AMSTERDAM — Baseline enhanced liver fibrosis score and change from that baseline independently predicted progression of nonalcoholic steatohepatitis in those with advanced fibrosis, according to a prospective study presented at the International Liver Congress.

“In nonalcoholic steatohepatitis, advanced fibrosis is the most important histological determinant of clinical outcomes. The impact of changes in histology on disease progression today has been poorly characterized and data on outcomes in advanced NASH-related fibrosis are limited,” Arun J. Sanyal, MD, FAASLD, from Virginia Commonwealth University, said during his presentation.

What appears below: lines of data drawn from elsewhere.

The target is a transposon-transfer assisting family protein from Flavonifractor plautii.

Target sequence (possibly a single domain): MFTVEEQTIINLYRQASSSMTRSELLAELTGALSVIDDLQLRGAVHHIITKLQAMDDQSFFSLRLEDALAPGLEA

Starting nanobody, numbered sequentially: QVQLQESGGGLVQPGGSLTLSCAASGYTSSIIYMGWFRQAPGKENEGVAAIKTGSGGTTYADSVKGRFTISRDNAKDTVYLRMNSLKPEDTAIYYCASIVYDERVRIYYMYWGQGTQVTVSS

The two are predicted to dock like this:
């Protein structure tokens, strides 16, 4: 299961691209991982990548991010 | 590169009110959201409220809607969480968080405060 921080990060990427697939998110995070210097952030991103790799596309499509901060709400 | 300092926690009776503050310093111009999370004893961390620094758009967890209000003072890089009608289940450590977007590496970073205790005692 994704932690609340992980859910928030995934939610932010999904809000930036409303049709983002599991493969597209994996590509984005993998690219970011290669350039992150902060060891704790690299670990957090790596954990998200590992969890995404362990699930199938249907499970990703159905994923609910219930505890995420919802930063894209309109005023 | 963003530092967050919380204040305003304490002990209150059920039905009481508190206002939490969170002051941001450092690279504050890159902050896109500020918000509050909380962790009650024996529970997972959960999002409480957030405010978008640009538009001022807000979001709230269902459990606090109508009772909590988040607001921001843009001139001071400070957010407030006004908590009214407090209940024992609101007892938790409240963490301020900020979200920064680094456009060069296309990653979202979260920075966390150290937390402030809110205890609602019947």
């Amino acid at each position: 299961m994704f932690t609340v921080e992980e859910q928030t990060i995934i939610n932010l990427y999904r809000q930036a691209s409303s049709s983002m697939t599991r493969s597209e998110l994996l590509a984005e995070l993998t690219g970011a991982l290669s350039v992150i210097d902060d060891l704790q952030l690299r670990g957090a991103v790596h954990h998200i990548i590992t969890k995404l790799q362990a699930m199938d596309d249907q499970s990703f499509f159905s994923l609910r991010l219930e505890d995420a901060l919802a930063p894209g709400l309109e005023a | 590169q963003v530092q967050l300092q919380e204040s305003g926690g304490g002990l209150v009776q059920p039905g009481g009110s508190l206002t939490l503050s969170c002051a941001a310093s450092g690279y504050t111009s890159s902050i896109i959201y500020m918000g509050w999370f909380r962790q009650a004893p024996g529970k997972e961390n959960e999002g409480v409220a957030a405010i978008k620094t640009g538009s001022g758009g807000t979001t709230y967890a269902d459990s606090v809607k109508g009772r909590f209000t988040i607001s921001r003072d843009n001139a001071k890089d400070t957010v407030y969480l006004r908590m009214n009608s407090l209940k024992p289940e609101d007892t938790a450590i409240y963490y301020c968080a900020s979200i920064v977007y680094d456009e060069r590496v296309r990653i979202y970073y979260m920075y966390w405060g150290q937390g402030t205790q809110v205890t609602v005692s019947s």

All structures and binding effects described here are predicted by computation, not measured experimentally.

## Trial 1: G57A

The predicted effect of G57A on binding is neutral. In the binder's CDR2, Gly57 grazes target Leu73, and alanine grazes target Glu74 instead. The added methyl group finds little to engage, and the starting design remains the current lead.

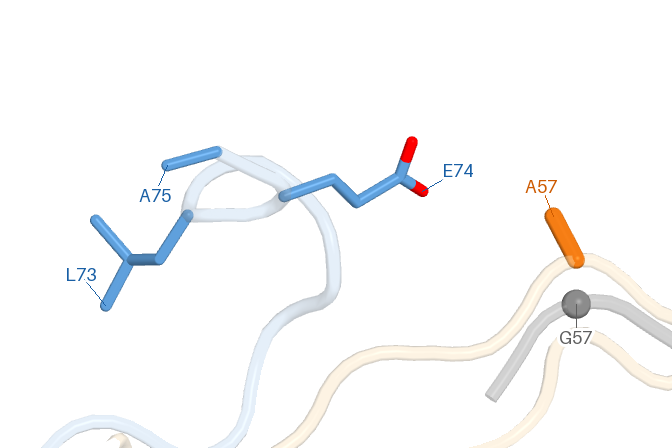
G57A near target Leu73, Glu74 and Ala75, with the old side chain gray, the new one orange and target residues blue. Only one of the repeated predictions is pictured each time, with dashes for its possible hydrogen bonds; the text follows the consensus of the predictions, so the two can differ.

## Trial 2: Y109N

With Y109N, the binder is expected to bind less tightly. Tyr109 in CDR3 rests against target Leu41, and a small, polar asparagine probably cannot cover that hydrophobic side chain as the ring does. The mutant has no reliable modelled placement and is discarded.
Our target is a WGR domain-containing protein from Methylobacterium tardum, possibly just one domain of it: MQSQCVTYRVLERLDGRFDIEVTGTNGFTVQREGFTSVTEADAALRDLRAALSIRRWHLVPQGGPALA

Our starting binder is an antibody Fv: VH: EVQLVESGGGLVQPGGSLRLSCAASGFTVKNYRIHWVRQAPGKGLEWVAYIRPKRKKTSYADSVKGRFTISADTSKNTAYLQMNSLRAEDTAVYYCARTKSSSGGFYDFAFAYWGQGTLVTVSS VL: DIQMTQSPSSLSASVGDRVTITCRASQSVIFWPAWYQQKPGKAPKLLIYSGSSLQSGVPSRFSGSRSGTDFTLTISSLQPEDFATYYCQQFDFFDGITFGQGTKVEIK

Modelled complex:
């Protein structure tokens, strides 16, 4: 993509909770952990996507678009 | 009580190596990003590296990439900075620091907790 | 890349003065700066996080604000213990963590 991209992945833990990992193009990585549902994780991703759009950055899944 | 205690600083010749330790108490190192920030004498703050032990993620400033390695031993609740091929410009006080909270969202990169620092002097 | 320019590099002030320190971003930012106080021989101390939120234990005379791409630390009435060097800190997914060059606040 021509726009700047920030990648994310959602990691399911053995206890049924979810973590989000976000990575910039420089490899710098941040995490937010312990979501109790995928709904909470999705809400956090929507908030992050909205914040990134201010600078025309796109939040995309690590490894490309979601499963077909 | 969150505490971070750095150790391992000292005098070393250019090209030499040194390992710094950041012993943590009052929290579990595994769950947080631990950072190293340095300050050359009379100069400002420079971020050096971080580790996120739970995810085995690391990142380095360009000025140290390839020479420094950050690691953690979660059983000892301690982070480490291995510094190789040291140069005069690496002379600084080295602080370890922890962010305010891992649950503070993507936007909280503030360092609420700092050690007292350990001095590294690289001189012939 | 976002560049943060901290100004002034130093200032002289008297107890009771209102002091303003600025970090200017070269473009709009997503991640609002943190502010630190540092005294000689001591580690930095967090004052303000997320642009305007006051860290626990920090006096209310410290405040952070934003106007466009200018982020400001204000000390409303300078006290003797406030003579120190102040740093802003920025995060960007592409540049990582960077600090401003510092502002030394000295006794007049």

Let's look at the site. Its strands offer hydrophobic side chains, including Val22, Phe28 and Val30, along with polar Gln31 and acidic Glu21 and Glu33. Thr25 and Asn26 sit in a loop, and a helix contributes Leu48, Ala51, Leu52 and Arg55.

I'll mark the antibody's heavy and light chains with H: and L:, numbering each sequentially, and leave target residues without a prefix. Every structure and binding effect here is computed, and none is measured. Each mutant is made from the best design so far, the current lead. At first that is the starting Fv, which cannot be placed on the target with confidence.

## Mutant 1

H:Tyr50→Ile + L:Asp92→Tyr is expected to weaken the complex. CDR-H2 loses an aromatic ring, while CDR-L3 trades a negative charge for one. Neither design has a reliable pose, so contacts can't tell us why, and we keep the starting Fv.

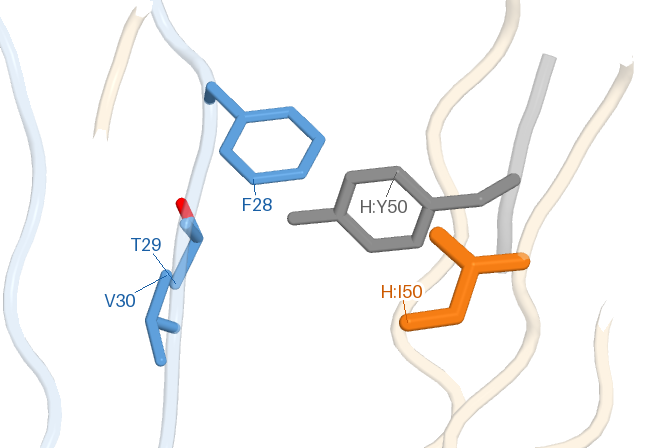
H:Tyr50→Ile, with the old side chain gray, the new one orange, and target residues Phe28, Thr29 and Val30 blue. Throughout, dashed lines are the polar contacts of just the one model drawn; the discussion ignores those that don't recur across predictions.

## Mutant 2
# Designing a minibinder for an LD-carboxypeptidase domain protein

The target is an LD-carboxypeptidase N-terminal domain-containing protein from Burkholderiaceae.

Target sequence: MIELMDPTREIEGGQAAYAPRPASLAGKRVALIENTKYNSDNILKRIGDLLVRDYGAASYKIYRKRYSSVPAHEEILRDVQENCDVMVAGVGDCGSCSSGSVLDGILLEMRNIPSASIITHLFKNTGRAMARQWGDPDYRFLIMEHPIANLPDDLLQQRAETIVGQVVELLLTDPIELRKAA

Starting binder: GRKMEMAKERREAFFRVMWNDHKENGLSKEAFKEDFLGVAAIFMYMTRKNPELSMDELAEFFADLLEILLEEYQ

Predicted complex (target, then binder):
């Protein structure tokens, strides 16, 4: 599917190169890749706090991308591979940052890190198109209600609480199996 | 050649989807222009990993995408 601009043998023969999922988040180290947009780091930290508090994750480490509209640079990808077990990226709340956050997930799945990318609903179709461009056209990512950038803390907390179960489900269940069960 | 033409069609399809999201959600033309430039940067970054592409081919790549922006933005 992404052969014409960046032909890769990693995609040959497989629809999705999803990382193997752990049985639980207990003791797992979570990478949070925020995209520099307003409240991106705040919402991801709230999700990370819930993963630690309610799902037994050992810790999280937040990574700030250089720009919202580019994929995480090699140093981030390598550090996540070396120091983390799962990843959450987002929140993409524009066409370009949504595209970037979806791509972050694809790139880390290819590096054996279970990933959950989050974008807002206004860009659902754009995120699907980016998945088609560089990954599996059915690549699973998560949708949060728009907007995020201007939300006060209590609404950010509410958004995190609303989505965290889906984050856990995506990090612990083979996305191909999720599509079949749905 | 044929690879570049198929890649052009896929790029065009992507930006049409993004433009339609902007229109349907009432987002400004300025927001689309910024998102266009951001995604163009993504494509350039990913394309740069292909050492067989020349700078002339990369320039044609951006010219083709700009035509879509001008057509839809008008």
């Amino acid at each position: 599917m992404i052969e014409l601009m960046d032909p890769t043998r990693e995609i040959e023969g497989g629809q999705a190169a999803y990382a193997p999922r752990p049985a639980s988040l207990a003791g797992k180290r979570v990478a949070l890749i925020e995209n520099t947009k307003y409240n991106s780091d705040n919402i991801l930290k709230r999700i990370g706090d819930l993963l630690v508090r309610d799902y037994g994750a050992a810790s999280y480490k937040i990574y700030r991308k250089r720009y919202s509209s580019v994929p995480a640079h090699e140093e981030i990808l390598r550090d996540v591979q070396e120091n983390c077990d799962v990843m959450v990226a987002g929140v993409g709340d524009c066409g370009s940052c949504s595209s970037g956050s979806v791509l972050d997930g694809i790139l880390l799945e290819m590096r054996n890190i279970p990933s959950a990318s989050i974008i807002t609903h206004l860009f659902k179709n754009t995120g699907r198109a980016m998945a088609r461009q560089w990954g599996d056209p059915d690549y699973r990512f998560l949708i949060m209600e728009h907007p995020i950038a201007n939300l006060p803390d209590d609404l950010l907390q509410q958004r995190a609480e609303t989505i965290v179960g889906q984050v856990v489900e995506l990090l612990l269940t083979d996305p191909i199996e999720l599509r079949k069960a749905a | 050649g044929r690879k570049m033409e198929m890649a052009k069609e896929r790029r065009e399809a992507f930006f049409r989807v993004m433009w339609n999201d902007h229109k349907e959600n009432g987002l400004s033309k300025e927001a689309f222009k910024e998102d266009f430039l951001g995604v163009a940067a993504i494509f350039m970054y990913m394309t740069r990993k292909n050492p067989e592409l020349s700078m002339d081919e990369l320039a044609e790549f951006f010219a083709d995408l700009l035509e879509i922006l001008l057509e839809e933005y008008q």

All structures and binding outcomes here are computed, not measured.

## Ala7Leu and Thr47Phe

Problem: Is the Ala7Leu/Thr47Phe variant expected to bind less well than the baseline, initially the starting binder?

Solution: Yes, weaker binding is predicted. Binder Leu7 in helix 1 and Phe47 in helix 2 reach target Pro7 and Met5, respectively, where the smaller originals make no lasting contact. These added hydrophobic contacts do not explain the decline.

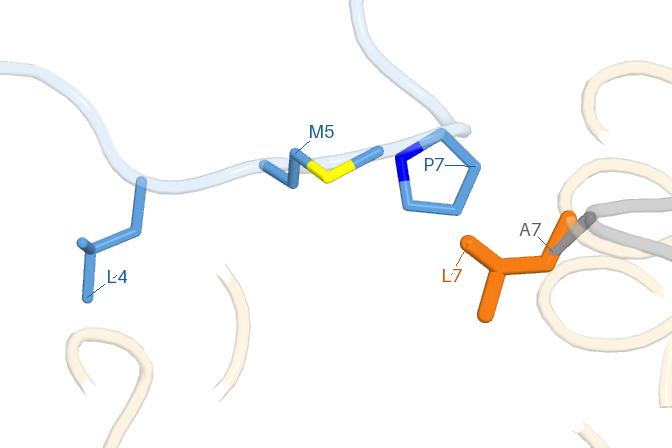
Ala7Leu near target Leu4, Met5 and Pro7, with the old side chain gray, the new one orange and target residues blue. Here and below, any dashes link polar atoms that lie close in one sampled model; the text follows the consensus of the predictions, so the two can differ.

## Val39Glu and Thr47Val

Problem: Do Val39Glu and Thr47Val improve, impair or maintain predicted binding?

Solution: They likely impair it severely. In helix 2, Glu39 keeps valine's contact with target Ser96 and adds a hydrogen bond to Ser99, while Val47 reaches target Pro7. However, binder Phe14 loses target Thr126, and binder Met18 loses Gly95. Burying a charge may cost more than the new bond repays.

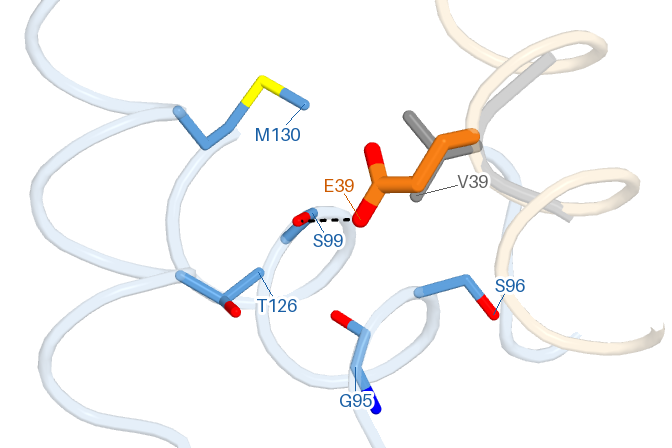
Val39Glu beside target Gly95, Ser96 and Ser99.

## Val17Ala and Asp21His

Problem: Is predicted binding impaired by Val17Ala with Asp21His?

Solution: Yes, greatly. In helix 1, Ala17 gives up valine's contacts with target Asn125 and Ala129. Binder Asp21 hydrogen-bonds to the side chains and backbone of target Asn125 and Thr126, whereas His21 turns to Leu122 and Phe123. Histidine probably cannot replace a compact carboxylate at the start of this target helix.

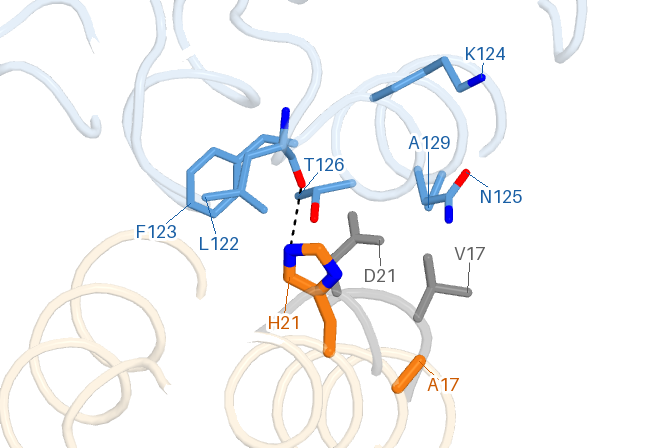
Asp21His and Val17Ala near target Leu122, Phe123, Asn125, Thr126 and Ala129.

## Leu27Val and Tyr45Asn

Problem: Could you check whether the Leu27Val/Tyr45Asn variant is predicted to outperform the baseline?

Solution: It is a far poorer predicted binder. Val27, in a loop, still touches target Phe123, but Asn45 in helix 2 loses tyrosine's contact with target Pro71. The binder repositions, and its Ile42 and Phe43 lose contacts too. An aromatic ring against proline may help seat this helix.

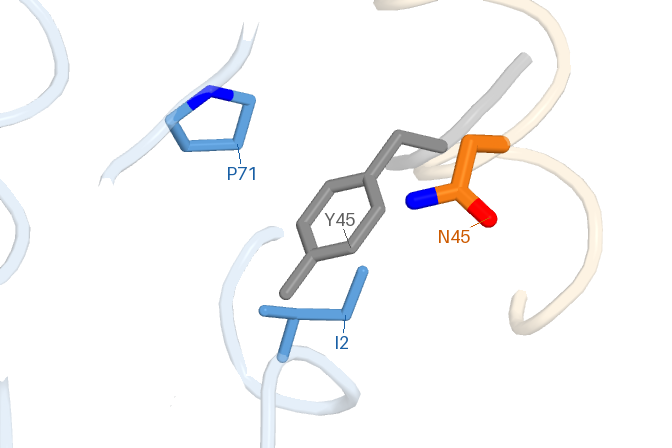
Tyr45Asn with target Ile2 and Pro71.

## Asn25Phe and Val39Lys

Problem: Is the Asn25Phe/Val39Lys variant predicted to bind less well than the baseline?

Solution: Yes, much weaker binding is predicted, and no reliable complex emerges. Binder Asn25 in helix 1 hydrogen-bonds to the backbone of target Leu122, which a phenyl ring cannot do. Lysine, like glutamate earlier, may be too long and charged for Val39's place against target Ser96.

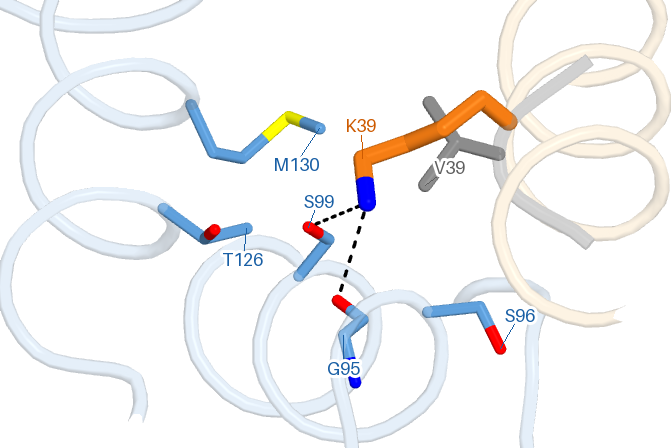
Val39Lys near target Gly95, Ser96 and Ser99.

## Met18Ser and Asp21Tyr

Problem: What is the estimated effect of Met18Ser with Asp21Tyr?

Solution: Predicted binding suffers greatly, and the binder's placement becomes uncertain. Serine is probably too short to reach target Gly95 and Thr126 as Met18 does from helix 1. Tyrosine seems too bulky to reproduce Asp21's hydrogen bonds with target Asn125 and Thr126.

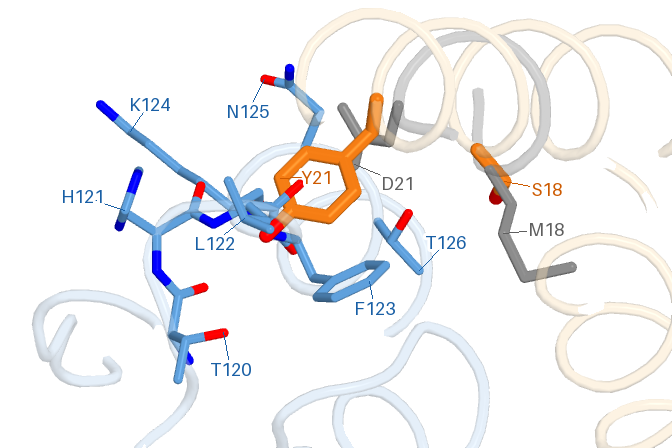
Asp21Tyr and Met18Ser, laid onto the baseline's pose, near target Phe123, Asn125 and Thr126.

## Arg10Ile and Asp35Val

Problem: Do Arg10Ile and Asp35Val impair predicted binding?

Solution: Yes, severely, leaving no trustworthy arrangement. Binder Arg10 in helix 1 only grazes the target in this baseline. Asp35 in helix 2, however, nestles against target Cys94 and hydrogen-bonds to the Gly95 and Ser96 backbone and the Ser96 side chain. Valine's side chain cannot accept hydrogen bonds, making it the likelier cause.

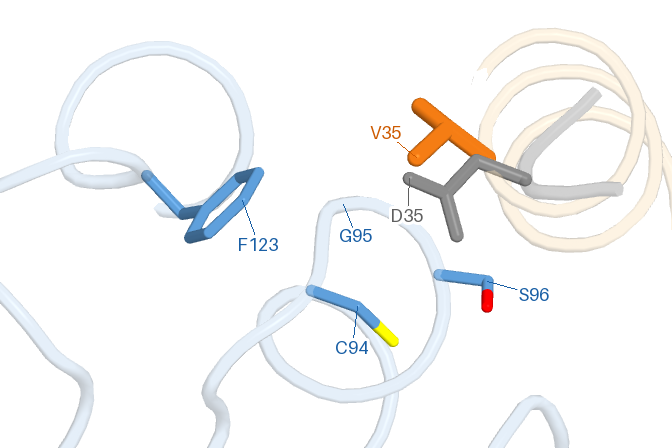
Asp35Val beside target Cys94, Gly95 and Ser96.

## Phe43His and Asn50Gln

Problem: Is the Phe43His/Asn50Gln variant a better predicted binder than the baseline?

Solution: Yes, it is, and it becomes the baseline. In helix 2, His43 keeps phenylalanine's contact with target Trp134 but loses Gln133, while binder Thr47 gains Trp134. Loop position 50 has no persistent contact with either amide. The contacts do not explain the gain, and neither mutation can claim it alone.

Sanyal presented a study assessing the association between histologic features and disease progression in patients with NASH and advanced fibrosis in a clinical trial setting. The study included patients with bridging fibrosis (n = 219) or cirrhosis (n = 258) originally randomized to various doses of simtuzumab (Gilead Sciences). The dosing trial terminated due to lack of efficacy and the treatment groups were pooled for analysis.

Median follow-up was 24.9 months and in that timeframe, 21.5% of patients (n = 47) progressed to cirrhosis. Of those, 42 (89%) showed histologic progression and five (11%) had clinical events.

Sanyal showed that baseline hepatic collagen had a hazard ratio of 3.28 (95% CI, 2.31-4.55) and its change from baseline had a HR of 2.99 (95% CI, 2.36-3.78). Additionally, enhanced liver fibrosis (ELF) at baseline carried a HR of 3.13 (95% CI, 2.31-4.22) and its change a HR of 1.59 (95% CI, 1.18-2.13).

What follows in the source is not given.